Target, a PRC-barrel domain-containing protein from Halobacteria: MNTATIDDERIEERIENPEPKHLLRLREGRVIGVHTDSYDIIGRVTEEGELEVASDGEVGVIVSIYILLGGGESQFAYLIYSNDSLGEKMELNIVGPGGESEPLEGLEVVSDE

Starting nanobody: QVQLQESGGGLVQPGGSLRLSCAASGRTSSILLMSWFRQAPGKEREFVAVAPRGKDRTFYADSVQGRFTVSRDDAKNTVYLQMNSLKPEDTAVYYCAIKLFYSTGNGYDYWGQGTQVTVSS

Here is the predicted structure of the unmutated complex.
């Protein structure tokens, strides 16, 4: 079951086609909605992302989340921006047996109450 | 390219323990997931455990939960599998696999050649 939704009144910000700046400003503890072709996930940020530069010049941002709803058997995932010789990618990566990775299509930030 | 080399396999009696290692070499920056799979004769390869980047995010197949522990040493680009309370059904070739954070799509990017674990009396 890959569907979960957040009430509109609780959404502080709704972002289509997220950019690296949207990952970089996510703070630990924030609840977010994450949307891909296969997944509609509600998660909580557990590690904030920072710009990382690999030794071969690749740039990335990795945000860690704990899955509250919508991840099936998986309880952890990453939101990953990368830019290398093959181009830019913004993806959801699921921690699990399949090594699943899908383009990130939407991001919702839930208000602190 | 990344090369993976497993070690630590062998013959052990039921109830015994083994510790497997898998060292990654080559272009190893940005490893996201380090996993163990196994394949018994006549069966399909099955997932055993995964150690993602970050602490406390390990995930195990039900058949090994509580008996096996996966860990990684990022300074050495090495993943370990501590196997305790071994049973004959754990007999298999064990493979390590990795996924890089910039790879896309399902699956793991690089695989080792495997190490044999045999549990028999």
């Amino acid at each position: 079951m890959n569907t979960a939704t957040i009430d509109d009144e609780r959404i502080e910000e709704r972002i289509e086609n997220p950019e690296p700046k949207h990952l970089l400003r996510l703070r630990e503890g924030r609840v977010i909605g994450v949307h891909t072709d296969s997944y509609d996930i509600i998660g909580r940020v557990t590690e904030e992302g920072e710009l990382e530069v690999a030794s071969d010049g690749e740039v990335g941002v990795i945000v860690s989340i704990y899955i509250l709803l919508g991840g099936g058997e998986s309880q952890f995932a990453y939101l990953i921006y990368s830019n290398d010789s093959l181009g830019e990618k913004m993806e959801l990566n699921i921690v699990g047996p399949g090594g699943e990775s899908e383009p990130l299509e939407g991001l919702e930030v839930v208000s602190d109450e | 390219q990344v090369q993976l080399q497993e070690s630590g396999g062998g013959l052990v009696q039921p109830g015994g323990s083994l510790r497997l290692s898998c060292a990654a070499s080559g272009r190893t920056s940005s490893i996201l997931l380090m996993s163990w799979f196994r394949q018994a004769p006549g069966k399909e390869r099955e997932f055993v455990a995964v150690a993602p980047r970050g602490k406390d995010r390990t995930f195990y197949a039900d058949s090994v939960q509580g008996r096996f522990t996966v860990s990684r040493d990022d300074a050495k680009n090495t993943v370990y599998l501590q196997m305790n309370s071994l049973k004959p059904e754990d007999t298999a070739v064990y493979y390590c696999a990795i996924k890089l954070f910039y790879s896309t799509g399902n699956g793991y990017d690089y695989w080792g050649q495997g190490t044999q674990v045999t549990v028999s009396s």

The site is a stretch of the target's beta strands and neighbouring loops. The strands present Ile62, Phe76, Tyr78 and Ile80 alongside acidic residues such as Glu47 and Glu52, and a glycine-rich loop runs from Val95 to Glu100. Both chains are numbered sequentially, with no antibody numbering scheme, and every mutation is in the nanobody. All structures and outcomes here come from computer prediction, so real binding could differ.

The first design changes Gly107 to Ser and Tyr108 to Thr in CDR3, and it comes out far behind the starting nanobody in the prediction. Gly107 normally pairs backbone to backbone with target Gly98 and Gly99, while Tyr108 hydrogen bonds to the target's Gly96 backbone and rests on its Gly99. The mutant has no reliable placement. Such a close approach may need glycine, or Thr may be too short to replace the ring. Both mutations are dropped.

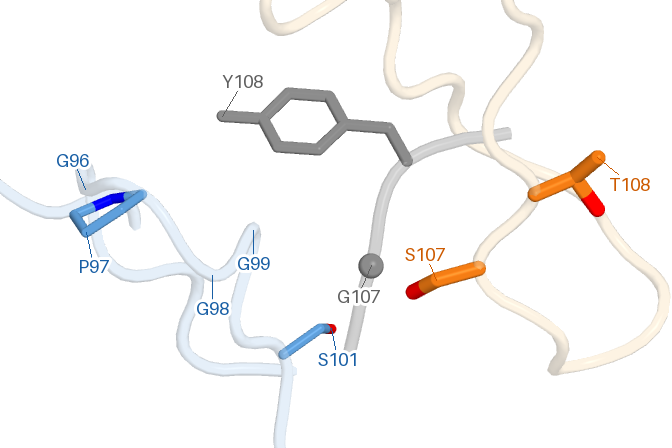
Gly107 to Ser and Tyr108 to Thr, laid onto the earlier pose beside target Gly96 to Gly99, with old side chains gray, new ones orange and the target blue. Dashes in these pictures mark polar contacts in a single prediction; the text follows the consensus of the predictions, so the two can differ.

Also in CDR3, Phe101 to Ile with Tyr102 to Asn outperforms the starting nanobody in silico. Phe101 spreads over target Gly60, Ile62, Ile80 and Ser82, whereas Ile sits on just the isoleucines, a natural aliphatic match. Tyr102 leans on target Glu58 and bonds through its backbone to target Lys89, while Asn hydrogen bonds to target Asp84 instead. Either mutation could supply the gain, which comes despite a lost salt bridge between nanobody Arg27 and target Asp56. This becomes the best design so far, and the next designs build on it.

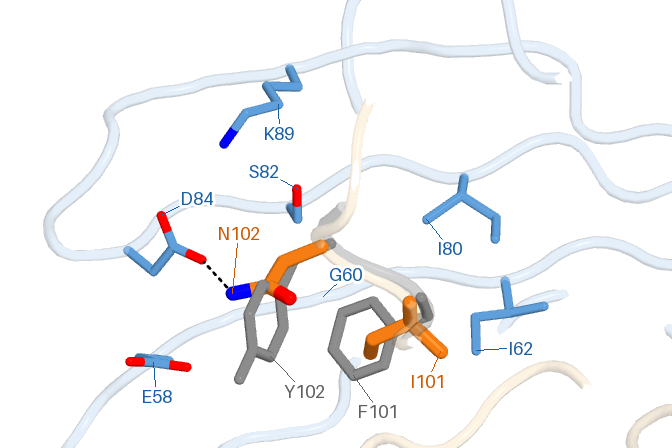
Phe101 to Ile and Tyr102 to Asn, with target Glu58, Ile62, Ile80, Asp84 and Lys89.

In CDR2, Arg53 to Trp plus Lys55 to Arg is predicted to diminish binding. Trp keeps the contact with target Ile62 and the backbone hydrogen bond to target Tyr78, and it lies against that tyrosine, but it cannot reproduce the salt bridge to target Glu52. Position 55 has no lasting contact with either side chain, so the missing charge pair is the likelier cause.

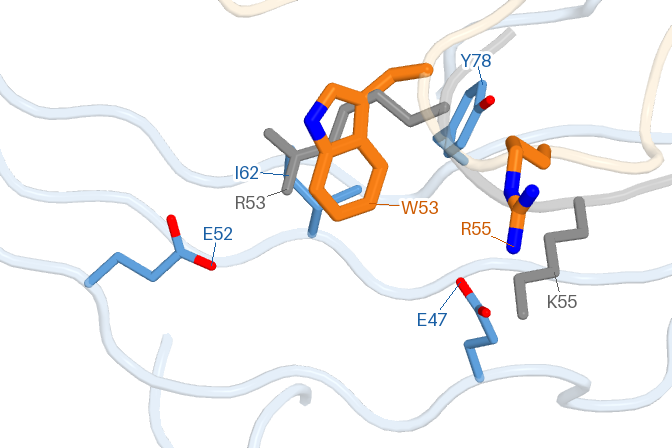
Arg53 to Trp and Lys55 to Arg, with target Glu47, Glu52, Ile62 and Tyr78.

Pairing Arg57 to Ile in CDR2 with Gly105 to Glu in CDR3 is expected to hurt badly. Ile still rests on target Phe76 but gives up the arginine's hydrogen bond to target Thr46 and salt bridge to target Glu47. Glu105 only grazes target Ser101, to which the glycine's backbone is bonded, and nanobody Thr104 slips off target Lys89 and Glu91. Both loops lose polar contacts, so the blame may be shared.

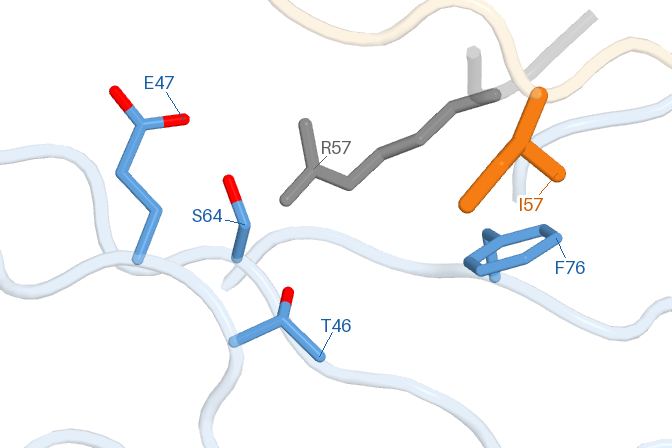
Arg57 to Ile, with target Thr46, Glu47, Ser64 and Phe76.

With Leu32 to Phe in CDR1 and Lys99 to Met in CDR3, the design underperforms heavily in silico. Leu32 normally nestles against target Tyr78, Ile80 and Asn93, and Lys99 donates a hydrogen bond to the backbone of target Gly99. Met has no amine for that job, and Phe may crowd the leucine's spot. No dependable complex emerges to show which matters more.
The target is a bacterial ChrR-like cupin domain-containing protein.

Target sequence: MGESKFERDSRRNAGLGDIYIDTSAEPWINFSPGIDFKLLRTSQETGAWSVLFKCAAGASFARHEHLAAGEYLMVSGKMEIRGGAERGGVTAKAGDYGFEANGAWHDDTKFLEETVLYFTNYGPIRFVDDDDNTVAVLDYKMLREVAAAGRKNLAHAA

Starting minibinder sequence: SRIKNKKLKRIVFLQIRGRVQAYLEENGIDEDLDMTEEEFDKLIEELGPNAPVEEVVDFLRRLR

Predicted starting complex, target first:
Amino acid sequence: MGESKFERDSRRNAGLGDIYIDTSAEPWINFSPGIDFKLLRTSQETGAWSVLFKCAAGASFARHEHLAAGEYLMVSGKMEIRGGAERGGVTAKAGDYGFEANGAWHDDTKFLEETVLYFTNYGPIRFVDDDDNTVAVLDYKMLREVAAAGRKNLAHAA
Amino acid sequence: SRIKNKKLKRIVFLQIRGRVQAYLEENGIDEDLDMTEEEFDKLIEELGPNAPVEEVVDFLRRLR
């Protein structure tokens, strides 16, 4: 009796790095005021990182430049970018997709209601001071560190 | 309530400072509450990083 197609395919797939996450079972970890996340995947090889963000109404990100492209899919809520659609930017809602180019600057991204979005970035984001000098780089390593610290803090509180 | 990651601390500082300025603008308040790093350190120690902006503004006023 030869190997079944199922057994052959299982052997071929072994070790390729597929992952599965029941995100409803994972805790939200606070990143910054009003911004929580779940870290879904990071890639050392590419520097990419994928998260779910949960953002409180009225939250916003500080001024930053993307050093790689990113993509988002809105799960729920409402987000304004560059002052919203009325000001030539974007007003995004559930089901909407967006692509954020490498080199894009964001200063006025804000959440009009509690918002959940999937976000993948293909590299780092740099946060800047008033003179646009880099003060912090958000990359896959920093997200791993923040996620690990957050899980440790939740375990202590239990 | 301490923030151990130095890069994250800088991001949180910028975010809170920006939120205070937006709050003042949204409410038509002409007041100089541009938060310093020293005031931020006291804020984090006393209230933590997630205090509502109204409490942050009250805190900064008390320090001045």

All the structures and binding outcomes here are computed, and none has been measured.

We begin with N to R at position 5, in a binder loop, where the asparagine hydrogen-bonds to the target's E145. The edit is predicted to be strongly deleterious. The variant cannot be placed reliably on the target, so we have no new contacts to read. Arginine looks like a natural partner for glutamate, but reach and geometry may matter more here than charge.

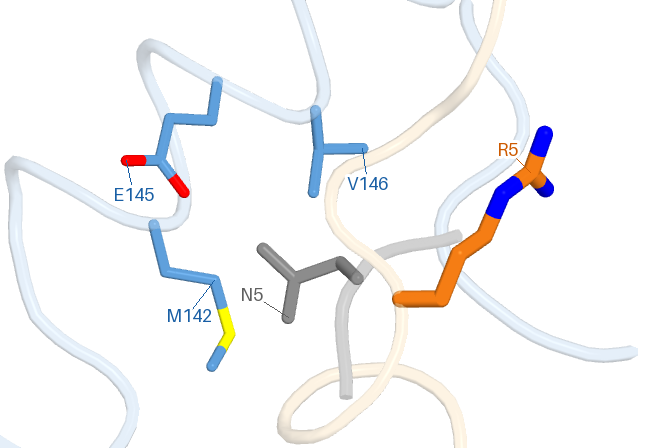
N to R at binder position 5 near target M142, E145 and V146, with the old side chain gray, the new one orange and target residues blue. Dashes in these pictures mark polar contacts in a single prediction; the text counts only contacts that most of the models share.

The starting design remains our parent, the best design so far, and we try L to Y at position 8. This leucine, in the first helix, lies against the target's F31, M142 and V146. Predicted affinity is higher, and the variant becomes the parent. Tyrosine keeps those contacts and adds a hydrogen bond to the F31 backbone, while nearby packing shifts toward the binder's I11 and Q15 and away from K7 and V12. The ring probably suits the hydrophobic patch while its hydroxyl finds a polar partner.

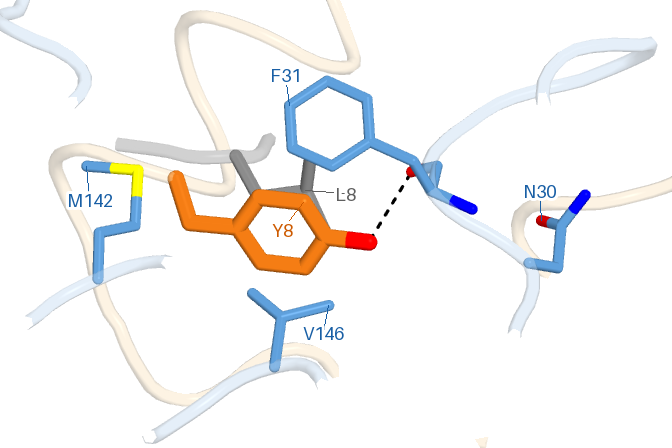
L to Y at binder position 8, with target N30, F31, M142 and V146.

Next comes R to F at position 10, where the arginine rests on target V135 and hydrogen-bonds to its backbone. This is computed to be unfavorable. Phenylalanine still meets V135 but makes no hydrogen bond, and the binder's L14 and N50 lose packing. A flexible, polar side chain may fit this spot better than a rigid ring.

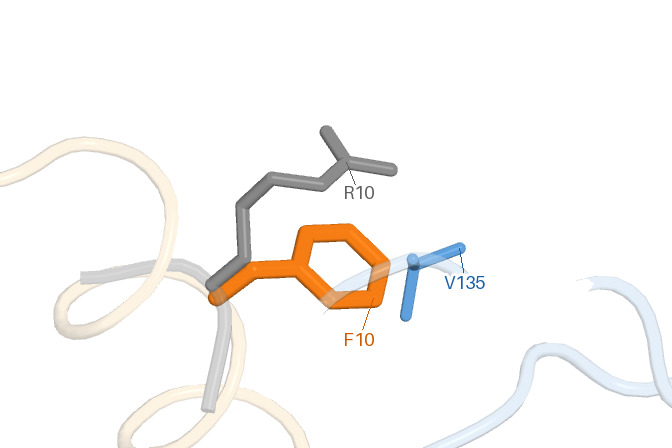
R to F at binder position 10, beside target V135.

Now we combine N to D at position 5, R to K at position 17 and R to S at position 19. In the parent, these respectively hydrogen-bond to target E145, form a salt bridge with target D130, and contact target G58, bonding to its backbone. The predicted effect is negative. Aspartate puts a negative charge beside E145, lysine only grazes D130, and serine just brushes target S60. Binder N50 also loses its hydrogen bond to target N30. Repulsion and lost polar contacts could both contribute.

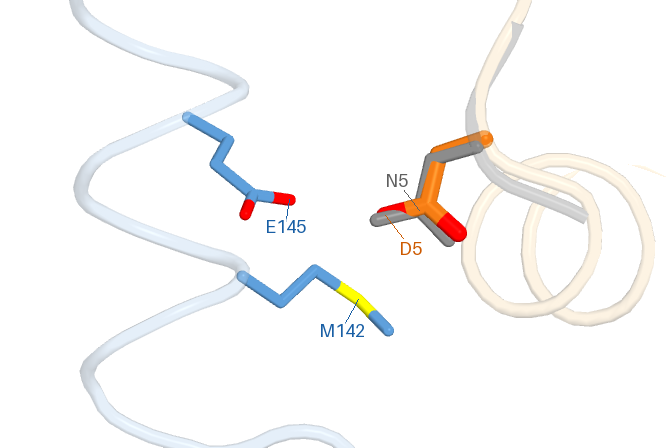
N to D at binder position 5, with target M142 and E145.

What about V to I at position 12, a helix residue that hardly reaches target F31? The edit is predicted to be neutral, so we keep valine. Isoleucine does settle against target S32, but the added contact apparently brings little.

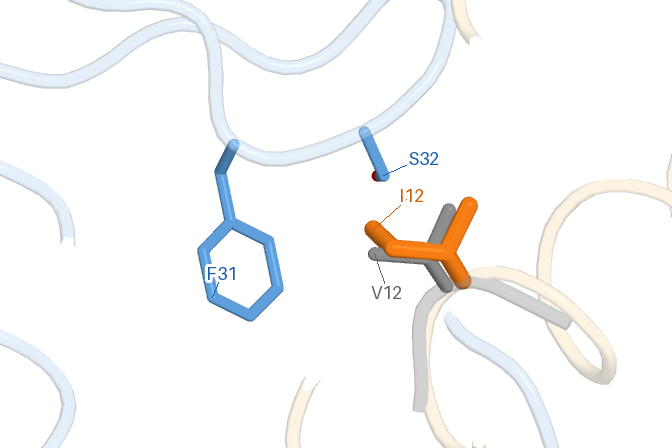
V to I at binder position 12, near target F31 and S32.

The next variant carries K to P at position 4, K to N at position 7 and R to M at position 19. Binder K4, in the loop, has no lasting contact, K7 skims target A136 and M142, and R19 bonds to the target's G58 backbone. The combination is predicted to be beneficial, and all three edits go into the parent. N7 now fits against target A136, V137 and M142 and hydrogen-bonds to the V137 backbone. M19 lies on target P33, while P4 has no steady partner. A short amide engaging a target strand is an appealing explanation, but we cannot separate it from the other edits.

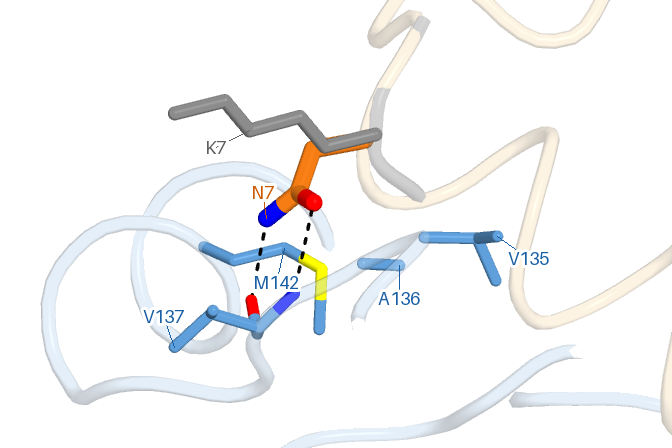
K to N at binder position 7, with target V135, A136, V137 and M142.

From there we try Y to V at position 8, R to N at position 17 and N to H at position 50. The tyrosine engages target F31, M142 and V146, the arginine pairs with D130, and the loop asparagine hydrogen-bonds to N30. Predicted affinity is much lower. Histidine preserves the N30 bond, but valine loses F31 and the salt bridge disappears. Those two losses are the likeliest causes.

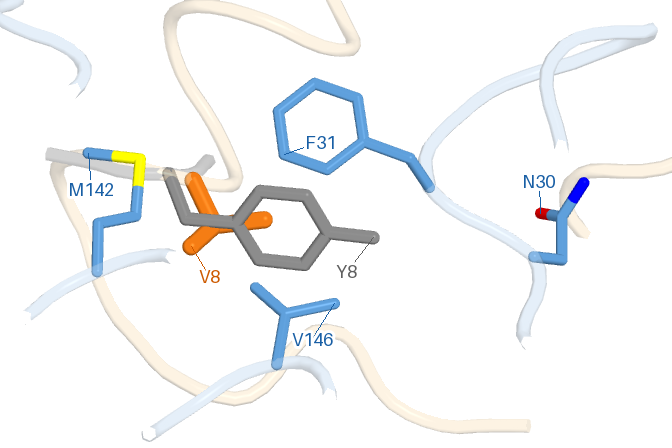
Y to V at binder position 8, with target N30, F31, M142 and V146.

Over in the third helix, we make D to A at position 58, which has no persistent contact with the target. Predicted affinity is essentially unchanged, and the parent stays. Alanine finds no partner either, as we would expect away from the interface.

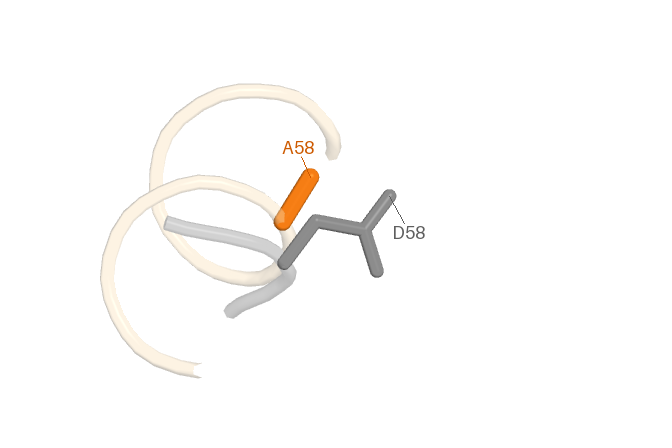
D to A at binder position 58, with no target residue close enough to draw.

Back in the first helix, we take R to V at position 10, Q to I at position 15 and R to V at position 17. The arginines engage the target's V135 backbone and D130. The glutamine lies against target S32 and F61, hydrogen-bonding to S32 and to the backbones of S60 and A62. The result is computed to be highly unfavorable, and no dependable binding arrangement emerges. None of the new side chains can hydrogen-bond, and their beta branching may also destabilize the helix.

■ ■ ■ ■ ■

Work required — Using the material above, reproduce only the lines that run from the line with "We begin with" up to and including the line with "R to F at binder", exactly, with the pictures dropped.

Finished task —
We begin with N to R at position 5, in a binder loop, where the asparagine hydrogen-bonds to the target's E145. The edit is predicted to be strongly deleterious. The variant cannot be placed reliably on the target, so we have no new contacts to read. Arginine looks like a natural partner for glutamate, but reach and geometry may matter more here than charge.

N to R at binder position 5 near target M142, E145 and V146, with the old side chain gray, the new one orange and target residues blue. Dashes in these pictures mark polar contacts in a single prediction; the text counts only contacts that most of the models share.

The starting design remains our parent, the best design so far, and we try L to Y at position 8. This leucine, in the first helix, lies against the target's F31, M142 and V146. Predicted affinity is higher, and the variant becomes the parent. Tyrosine keeps those contacts and adds a hydrogen bond to the F31 backbone, while nearby packing shifts toward the binder's I11 and Q15 and away from K7 and V12. The ring probably suits the hydrophobic patch while its hydroxyl finds a polar partner.

L to Y at binder position 8, with target N30, F31, M142 and V146.

Next comes R to F at position 10, where the arginine rests on target V135 and hydrogen-bonds to its backbone. This is computed to be unfavorable. Phenylalanine still meets V135 but makes no hydrogen bond, and the binder's L14 and N50 lose packing. A flexible, polar side chain may fit this spot better than a rigid ring.

R to F at binder position 10, beside target V135.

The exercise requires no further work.